Downsides? Well, there are a few. Depending on what applications you already use, the Scrapbook and Collage tools can seem rather primitive and a little clunky. Unless you’ve invested time, money and effort into learning other applications, though, you’ll still do fine by these tools. The text tools are another matter, however. I understand that the emphasis is placed upon developing your ideas, and not to recreate a fully-functional word processor, but the lack of certain functions like search/replace are a little frustrating if –for example– you decide to change a character’s name or a location. That being said, you can do a search within the application and replace text manually, or simply export the “report” to your word processor and just change the words there when you begin work on your first draft. The good news is that (according to a post in the forums) improving the text tools is high on the developer’s to-do list.
My only other qualm, and it’s a fairly minor one, is that of aethetics. The cross-platform widgets set seems a little out of place on Mac OS X, and things lack a little of the Aqua “elegance” that many expect from most native applications. Likewise, the application icons seem rather primitive, not at all lickable or even anti-aliased. That being said, Writer’s Café looks quite natural on Windows, and only slightly awkward under Linux. These issues mean little when contrasted against the value of the software, though.

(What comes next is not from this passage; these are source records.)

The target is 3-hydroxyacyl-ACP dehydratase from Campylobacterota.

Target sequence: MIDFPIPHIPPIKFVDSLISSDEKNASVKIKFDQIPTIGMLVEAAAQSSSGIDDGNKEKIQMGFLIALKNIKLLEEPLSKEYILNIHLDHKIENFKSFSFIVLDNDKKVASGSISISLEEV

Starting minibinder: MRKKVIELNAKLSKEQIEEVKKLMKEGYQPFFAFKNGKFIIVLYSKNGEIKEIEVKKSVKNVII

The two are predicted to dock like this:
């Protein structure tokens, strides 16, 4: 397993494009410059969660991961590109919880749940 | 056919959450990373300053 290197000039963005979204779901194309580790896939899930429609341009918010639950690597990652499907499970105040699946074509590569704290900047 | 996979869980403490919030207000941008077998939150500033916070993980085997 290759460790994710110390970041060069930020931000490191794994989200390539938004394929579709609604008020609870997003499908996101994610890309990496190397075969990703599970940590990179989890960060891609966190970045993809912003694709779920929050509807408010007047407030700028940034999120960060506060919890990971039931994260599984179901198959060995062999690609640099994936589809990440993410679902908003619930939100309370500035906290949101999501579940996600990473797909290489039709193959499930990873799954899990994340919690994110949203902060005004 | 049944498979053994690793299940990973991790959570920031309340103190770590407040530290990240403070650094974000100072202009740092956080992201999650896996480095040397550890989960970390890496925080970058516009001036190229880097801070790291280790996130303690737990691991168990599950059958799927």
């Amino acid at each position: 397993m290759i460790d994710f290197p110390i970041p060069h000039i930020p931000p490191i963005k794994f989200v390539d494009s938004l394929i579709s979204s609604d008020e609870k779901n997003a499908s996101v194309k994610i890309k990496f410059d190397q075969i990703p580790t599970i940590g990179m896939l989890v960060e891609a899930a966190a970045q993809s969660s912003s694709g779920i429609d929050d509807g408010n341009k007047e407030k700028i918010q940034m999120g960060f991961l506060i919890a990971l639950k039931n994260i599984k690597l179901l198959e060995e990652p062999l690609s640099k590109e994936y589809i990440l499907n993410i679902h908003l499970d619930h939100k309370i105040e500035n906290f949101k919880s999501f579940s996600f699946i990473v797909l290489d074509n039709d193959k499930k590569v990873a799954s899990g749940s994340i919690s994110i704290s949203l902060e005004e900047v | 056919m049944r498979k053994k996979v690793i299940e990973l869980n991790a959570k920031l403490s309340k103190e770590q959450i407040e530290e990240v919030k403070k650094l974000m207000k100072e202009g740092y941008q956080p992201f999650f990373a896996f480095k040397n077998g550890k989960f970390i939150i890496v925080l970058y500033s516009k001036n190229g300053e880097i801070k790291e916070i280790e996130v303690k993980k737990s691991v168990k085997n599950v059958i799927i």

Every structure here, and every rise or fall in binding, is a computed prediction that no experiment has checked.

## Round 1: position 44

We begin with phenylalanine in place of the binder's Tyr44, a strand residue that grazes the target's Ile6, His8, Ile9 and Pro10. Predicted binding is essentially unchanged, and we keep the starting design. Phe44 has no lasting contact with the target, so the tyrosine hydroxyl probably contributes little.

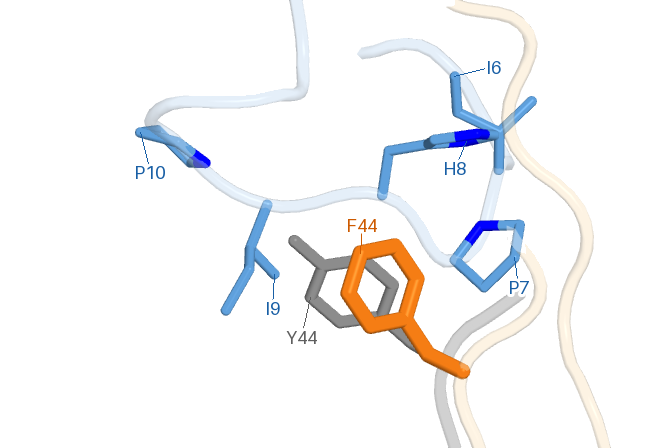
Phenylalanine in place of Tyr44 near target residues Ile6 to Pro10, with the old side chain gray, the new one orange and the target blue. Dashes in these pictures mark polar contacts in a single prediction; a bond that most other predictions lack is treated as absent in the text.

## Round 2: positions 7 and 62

While I probably won’t be giving up my cherished DEVONthink Pro or other professional tools very soon, I can certainly recommend Writer’s Cafe for those writers stuck in the mire of a story going nowhere, or for those trying to get along with only a regular word processor. Many professional writer’s tools –several of which are of inferior quality or hopelessly complex– cost several hundred dollars, so at $45 USD, Writer’s Café is a great deal. StoryLines itself is worth the cost of admission.